HMRC announced the proposals in a new consultation on draft legislation that it hopes will reduce the appetite for tax planning and avoidance schemes by eliminating the ‘cashflow advantages’ they offer.
The rules could allow HMRC to hold onto legitimate tax savings for up to a decade and only release them once a taxpayer has fought their way through lengthy and expensive litigation.
The new rules would apply to tax under dispute in all schemes caught by the Disclosure of Tax Avoidance Schemes (DOTAS) rules.
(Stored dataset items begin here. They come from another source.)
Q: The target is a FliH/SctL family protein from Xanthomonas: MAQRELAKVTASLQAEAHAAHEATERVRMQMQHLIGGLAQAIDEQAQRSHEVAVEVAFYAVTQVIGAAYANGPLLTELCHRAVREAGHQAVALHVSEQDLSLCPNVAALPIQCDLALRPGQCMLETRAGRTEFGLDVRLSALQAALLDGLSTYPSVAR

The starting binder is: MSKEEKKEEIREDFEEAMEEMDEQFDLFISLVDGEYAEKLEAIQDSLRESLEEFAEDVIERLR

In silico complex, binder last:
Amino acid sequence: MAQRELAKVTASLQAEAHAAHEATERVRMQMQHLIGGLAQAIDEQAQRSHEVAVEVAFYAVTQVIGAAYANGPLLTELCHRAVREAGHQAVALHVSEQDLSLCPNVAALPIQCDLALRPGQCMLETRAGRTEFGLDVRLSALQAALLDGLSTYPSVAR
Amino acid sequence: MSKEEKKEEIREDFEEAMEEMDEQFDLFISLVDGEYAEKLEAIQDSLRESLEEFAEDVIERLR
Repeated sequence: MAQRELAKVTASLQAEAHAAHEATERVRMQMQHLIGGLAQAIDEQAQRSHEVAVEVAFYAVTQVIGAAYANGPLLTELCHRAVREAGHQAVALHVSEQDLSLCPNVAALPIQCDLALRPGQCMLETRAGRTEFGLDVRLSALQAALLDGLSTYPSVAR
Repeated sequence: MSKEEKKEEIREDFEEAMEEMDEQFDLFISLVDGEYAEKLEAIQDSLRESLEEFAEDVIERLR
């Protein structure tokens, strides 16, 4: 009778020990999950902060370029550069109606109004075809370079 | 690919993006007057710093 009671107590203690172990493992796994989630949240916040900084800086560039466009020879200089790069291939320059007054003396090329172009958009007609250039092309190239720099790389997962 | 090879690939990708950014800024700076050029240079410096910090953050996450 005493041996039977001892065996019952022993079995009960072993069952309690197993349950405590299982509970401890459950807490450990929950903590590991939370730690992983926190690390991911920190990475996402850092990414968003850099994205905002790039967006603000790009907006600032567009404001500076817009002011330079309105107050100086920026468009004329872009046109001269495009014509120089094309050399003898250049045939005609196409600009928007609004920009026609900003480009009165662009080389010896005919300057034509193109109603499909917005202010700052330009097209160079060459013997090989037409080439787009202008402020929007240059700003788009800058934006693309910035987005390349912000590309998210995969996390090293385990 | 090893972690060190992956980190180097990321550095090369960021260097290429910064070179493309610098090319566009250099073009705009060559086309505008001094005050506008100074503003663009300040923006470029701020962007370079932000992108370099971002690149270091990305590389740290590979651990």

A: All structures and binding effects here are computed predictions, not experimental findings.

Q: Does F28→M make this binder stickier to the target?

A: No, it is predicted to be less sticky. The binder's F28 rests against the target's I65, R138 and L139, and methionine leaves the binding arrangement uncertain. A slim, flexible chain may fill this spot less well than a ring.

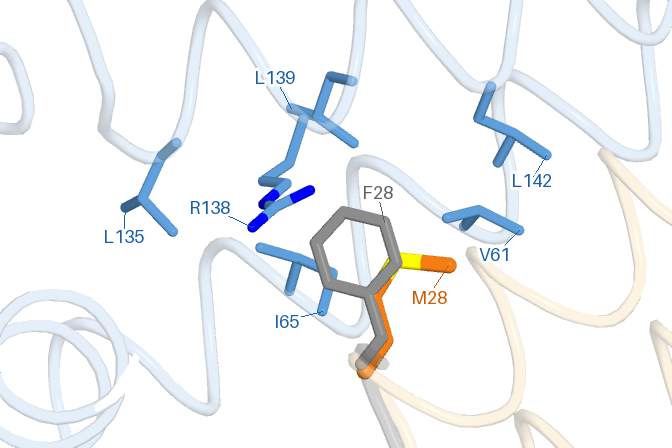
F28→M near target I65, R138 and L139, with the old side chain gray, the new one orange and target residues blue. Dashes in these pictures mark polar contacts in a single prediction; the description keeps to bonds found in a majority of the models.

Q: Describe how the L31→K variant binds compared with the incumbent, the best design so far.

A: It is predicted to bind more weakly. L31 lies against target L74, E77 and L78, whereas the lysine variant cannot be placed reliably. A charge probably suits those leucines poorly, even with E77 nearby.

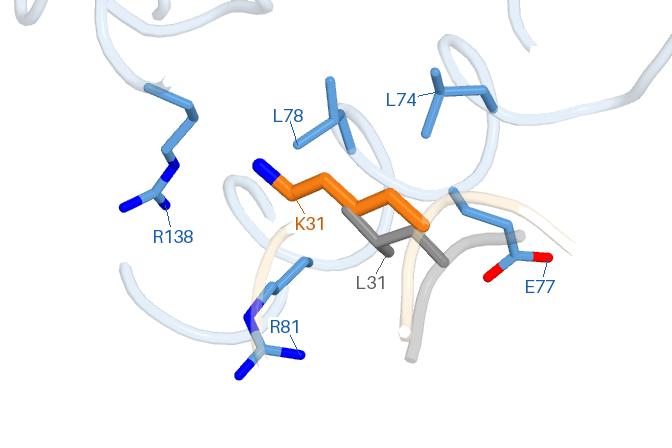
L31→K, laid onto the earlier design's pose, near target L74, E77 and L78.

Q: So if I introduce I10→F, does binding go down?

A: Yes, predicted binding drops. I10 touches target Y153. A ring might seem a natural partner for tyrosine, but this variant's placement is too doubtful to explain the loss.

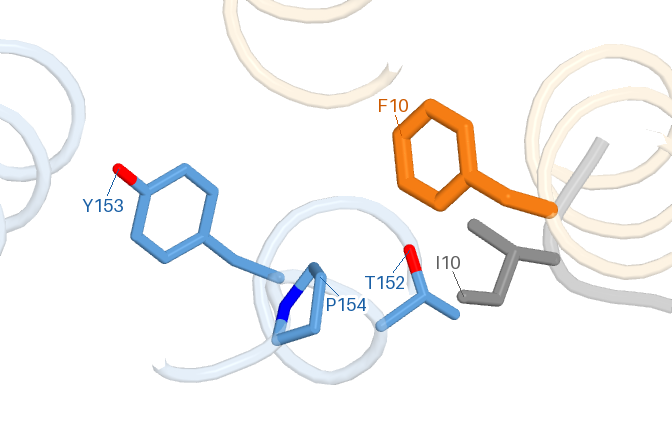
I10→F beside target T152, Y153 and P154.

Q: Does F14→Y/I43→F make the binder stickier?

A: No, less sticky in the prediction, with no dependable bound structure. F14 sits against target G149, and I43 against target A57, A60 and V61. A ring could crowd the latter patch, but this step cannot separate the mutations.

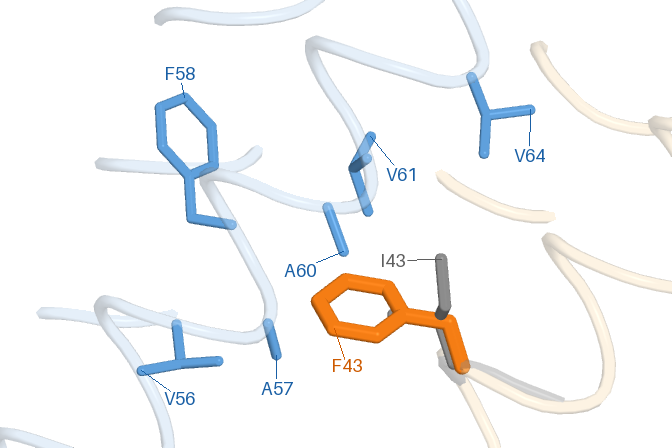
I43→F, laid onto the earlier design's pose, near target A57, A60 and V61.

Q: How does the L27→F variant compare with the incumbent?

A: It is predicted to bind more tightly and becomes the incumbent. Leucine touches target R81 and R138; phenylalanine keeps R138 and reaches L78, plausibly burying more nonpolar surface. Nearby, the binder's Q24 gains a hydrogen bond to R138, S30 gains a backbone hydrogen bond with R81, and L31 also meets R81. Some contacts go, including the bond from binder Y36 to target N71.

The DOTAS regime was introduced in 2004 and requires the ‘promoter’ of certain types of tax avoidance schemes to disclose that scheme to HMRC to support its anti-avoidance efforts.
Pinsent Masons adds that HMRC intends that the rule changes should also apply to pre-existing avoidance cases.
Jason Collins comments: “HMRC is trying to move the goalposts with historic disputes by suddenly requiring those already involved in litigation with them to put the cash on the table now, even though HMRC has not yet established that the scheme is ineffective. On the face of it this offends principles of natural justice and one has to question whether such a step would be lawful.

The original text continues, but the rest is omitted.